All that is left is the salary of a woman (Gillian Jacobs), a teacher, loan installments are coming, and his friend Mike (Foster), who already works for a private military company specializing in delicate tasks, will appear as the savior. And as it already goes in similar action thrillers, James was told that the job is good and not overly dangerous, and the money or $ 350,000 for a mission around Berlin is incredibly easy. Of course, none of this will be true, but it will turn out that the veteran (Kiefer Sutherland) who runs the company has kept a lot out of them. Their mission is to supervise a Middle Eastern scientist (Fares Fares) for whom there is information that he could work for terrorists.
The situation is more delicate because the scientist is a virologist who is allegedly working on a swine flu vaccine, and it will soon become clear that the mission of the special forces who arrived in Germany incognito is to steal data from the laboratory.

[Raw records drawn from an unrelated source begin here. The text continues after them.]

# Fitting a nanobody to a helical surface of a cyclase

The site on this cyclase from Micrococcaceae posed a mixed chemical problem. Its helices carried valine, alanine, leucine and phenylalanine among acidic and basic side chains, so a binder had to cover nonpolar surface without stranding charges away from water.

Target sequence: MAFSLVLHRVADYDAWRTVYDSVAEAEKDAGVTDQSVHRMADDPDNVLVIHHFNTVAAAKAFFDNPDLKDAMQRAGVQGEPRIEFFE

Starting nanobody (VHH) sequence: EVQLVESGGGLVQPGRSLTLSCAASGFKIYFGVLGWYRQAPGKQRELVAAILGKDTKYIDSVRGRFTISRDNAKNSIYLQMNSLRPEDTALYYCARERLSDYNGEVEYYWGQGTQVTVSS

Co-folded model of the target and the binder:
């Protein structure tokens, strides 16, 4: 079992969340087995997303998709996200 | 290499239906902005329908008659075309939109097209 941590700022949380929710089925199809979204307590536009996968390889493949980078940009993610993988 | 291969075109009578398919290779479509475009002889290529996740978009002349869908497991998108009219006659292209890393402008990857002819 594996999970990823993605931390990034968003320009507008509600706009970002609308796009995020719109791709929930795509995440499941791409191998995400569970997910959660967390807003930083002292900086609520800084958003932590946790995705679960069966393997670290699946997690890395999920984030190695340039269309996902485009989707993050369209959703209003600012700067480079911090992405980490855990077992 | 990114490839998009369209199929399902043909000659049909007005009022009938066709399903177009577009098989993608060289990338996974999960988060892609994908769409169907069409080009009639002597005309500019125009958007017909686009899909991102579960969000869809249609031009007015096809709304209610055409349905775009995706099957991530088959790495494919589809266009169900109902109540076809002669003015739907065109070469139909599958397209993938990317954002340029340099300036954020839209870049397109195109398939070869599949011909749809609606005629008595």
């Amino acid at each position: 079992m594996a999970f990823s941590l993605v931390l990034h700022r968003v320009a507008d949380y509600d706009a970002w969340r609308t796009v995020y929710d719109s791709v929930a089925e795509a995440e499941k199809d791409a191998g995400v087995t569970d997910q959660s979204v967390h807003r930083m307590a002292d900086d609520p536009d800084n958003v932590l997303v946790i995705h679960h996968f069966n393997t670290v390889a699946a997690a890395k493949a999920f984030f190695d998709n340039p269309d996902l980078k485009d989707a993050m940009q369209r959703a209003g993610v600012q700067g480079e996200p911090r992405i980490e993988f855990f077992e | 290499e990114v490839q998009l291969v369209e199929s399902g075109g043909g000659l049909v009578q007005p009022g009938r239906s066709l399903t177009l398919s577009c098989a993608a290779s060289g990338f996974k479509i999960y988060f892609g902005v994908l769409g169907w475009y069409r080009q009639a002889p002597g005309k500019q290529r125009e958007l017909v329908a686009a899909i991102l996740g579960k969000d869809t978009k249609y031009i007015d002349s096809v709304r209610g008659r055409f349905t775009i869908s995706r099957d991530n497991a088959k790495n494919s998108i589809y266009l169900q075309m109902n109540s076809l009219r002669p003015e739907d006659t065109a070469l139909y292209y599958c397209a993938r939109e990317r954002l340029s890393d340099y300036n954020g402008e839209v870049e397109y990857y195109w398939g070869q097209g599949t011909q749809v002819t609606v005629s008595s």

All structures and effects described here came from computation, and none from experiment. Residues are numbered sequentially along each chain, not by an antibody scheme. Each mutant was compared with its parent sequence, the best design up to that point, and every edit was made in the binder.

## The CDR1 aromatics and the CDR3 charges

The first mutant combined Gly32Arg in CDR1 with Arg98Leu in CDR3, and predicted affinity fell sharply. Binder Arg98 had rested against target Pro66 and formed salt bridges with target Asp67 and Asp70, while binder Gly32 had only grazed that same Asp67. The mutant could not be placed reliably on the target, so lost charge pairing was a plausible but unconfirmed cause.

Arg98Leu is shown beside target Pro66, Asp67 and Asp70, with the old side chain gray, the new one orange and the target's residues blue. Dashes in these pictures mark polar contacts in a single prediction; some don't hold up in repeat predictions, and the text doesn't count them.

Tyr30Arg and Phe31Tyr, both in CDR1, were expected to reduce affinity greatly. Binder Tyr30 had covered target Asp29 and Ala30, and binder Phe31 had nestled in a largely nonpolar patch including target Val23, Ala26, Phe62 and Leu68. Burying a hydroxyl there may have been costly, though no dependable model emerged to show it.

Of course, it will turn out that they naively ran into this mission and that their lives are in danger and that those who hired them want to get rid of them as soon as they provide them with what they need. And it was “The Contractor” in the end a solid action thriller, a bit clancy or Bourne. A conspiracy thriller like the ones that were popular twenty or more years ago and a film that would once have had a solid turnout in theaters, and today its destiny is streaming. Although the initial construction and basic premise were even interesting and intriguing, “The Contractor” quickly perished in clichés, standard plot and illogicalities from the film directed by the interesting Egyptian-Swedish filmmaker Tarik Saleh (quality thriller “The Nile”). Hilton Incident “), however, I expected at least something more. Rating 6.5 / 10.